Dr. Francis Collins & Dr. Nora Volkow
Many clinical trials and research initiatives targeted to the opioid crisis have had to be placed on hold while our country focuses on responding to the COVID-19 pandemic. However, the potential that awaits just over the horizon is encouraging, stated two of the country’s leading researchers.
Dr. Francis Collins, Director of the National Institutes of Health (NIH), and Dr. Nora Volkow, Director of the National Institute on Drug Abuse (NIDA) – both long-time contributors to the Rx Drug Abuse & Heroin Summit – joined Thursday, April 16, for a conversation to discuss the status of promising research.
Currently, approximately $900 million in HEAL research projects have “had to stop almost completely” in order to focus on other needs, Volkow said, adding researchers are unable to access jails and they cannot recruit patients for clinical trials.
She was referring to the NIH HEAL (Helping to End Addiction Long-term) Initiative), an aggressive, trans-agency effort to speed scientific solutions to stem the national opioid public health crisis. Nearly every NIH Institute and Center is accelerating research to address this public health emergency from all angles.
A major component of HEAL is the HEALing Communities Study, launched in April 2019 by NIH and the Substance Abuse and Mental Health Services Administration. This study is designed to investigate how tools for preventing and treating opioid misuse and OUD are most effective at the local level.
The study – being conducted in four areas of the country with higher rates of opioid fatalities (Kentucky, Ohio, New York and Massachusetts) – is testing the impact of an integrated set of evidence-based practices across health care, behavioral health, justice, and other community-based settings. It is also looking at the effectiveness of coordinated systems of care designed to increase the number of individuals receiving medication to treat OUD, increase the distribution of Naloxone, and reduce high-risk opioid prescribing.
Collins stated that more than 400 pain and addiction experts gathered in January to collaborate on this project. “We now have a community – a HEAL community – that is invested in finding solutions,” he said. “All of these developments do give me hope,”
Asked about the state of the opioid crisis, Volkow said we must keep an eye on the trends.

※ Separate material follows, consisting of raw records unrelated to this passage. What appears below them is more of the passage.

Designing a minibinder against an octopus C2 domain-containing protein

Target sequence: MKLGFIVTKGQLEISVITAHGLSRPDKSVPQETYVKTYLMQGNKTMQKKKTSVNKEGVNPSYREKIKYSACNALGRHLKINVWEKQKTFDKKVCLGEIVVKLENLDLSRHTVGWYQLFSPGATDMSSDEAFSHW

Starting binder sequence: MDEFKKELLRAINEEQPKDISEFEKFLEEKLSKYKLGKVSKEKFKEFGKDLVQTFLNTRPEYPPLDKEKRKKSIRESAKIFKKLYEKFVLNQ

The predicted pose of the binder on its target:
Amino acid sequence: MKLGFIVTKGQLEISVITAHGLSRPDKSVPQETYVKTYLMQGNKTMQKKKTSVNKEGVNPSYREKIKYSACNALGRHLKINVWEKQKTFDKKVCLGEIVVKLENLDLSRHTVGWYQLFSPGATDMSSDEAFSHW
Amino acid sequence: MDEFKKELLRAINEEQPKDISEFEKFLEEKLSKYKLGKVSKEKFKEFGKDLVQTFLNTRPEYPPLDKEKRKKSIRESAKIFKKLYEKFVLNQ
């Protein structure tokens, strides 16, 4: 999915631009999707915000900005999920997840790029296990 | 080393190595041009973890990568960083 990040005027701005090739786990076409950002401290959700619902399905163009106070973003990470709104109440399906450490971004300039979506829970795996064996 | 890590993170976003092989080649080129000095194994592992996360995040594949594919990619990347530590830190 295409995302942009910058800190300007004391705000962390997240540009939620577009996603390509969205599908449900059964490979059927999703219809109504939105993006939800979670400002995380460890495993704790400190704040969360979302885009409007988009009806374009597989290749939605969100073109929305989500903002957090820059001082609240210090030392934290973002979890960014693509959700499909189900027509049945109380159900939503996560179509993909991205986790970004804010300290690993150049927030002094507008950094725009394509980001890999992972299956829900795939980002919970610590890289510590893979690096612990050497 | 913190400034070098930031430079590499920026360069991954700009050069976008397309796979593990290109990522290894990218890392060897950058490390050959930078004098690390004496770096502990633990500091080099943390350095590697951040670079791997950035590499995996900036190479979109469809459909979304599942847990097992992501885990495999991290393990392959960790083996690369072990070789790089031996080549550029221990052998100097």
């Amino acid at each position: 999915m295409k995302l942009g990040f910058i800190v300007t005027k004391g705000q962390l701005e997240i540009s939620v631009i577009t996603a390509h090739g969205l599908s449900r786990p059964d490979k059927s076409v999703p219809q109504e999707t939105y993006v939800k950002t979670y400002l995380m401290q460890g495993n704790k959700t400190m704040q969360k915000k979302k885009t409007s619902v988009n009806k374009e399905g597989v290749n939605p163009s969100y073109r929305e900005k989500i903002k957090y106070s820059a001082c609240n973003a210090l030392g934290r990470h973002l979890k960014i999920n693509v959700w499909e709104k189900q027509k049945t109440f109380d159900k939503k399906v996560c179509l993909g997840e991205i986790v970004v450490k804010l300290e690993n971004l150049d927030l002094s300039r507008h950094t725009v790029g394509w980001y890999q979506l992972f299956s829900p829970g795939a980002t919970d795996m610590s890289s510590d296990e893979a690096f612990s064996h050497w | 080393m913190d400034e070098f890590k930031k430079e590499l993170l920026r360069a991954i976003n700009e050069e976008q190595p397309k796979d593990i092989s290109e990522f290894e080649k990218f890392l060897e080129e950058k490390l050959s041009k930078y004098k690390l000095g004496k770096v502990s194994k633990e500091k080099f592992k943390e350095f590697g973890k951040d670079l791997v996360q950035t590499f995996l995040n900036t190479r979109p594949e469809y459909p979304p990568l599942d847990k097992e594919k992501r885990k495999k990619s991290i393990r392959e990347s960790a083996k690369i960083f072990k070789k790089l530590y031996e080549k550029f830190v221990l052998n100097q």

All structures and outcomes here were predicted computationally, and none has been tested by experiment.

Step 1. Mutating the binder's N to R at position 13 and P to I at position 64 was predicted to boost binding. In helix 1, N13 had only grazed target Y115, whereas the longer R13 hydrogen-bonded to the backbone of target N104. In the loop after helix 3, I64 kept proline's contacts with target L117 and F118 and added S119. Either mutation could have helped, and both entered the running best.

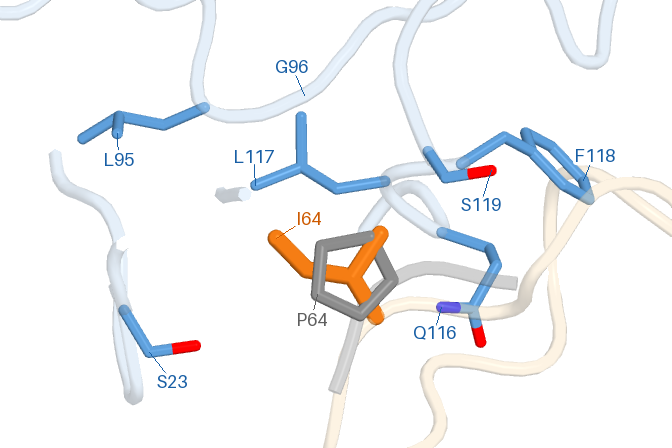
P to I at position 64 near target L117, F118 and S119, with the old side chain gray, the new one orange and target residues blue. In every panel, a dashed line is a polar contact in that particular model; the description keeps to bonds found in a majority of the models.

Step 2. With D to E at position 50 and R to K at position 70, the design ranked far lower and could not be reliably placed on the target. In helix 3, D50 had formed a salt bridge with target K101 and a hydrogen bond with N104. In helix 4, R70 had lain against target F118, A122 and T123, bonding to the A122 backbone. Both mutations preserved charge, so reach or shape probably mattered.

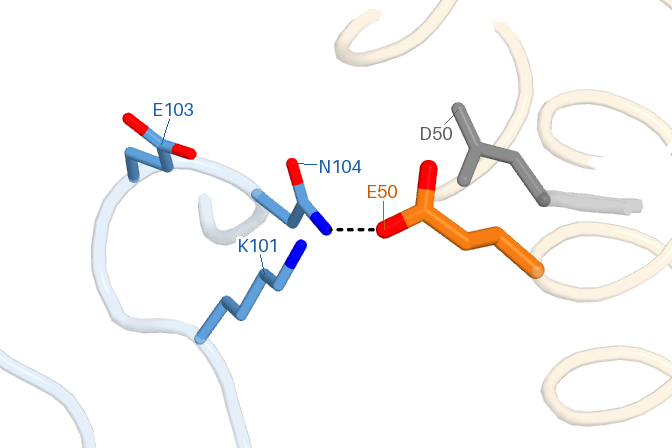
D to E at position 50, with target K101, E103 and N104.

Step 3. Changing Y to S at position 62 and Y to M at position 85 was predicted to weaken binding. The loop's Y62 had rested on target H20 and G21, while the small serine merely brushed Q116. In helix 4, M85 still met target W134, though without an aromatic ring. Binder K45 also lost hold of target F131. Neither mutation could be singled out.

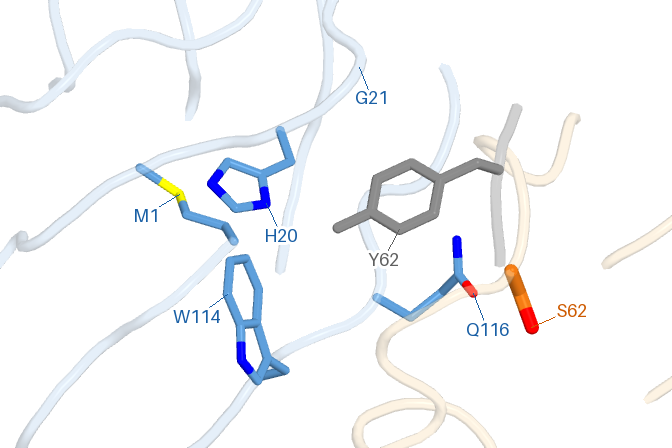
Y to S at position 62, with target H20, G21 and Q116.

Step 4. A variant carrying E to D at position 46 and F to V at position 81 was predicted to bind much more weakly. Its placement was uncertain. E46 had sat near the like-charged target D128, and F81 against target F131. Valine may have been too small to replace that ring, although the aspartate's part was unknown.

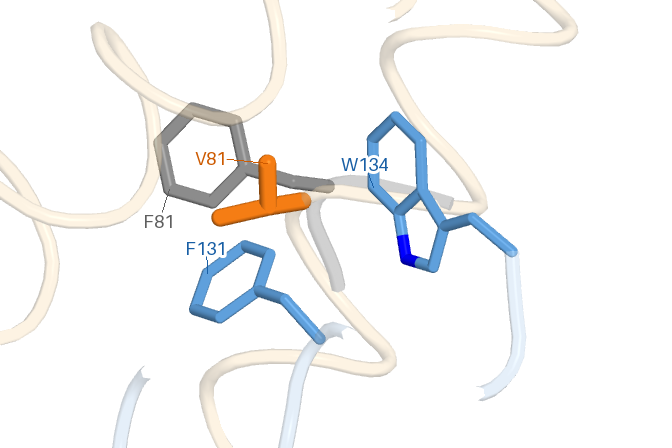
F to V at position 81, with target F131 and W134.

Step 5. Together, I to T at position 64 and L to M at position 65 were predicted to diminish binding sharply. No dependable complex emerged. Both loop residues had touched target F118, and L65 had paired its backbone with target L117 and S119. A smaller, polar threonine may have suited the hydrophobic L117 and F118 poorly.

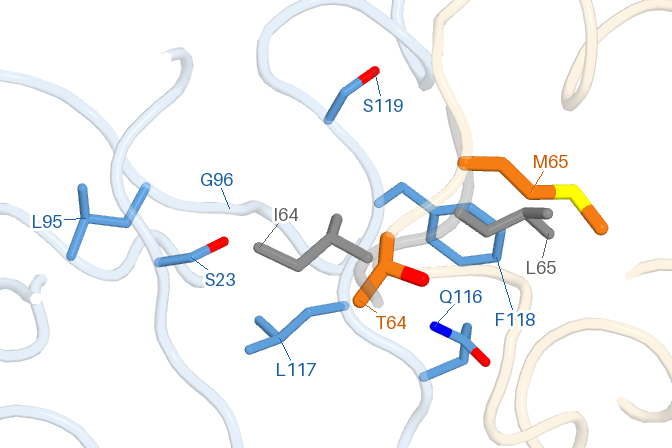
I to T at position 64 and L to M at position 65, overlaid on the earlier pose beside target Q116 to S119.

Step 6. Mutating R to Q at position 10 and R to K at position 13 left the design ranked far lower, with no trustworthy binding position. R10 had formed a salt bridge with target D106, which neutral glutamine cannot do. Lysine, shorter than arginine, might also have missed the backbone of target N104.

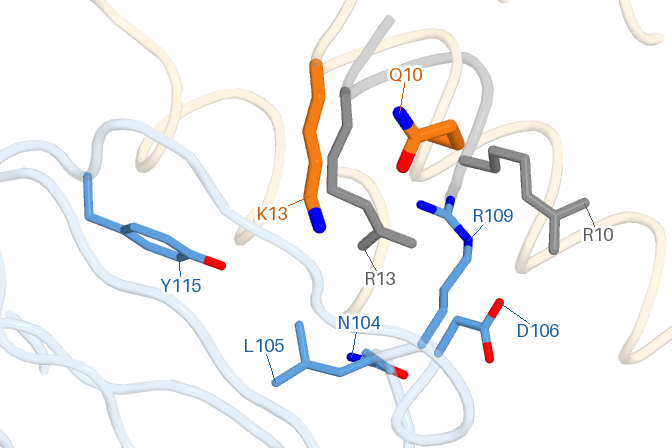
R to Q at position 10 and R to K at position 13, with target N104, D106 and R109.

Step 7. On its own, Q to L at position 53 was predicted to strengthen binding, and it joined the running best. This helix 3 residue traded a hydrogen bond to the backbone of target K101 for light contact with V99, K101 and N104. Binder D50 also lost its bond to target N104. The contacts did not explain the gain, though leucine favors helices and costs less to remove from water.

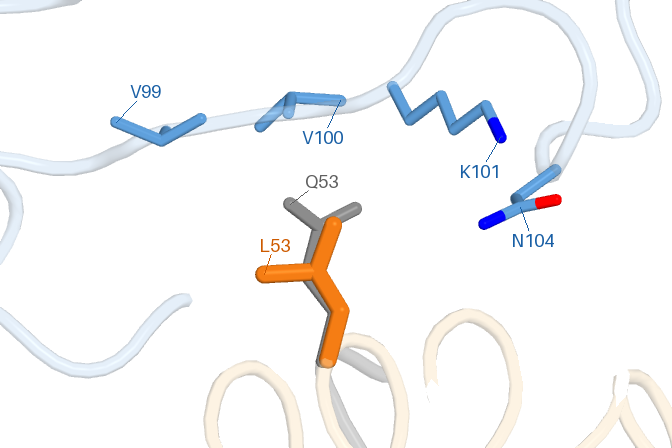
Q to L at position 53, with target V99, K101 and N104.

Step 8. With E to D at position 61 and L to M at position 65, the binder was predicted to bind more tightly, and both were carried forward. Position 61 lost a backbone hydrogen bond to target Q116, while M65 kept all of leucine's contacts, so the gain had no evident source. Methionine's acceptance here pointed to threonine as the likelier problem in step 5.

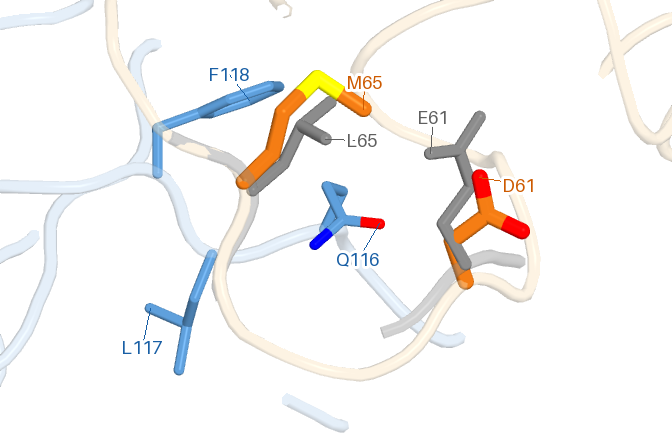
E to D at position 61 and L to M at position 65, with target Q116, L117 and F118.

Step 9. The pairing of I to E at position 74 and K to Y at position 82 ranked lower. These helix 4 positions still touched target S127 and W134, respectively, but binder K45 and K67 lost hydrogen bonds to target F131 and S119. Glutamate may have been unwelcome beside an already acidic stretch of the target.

Having progressed from prescription opioids to heroin to fentanyl, the country is now experiencing an alarming increase in psycho-stimulant drugs such as meth and cocaine – along with poly-use of drugs.
Unlike opioids, there are no medications for meth addiction or overdose, she said. “So, it becomes more challenging,” and is a major priority to solve and address.
Volkow said there are some “exciting” initiatives underway:
- Biologics – Vaccines are currently in clinical trials for meth and heroin addiction.
- Neuromodulation – Data on this targeted delivery of stimulus to treat pain non-medically is “quite positive.”
- HEAL – The program has been able to bring together players who have not previously collaborated to maximize integrated efforts.
- Innovation – Through grants, look at opportunities to increase access to, and help people stay in, treatment.
Dealing with situations such as the COVID-19 pandemic increases anxiety and uncertainty among individuals with substance use disorders and makes them more vulnerable to adverse outcomes, Volkow stated. In addition, access to treatment becomes limited and social isolation lowers the chance that someone who overdoses will be given life-saving assistance.
An urgent need for the short-term is to continue efforts at removing the stigma surrounding substance use disorders, Volkow said.
Both Collins and Volkow stated medication-assisted treatment (MAT) was an important component of treatment for substance use disorders. It is equally important to provide long-term support, especially for those being released from incarceration.
“Community plays a critical role in helping people sustain their recovery,” Volkow said, but stressed prevention is also an important component.
“We have a mission that we can help other people,” Volkow said, noting social isolation and neglect only leads to increased drug use and relapse, “We have eroded that social sense of community,” she added. “We do need each other in very fundamental ways … for our well-being.”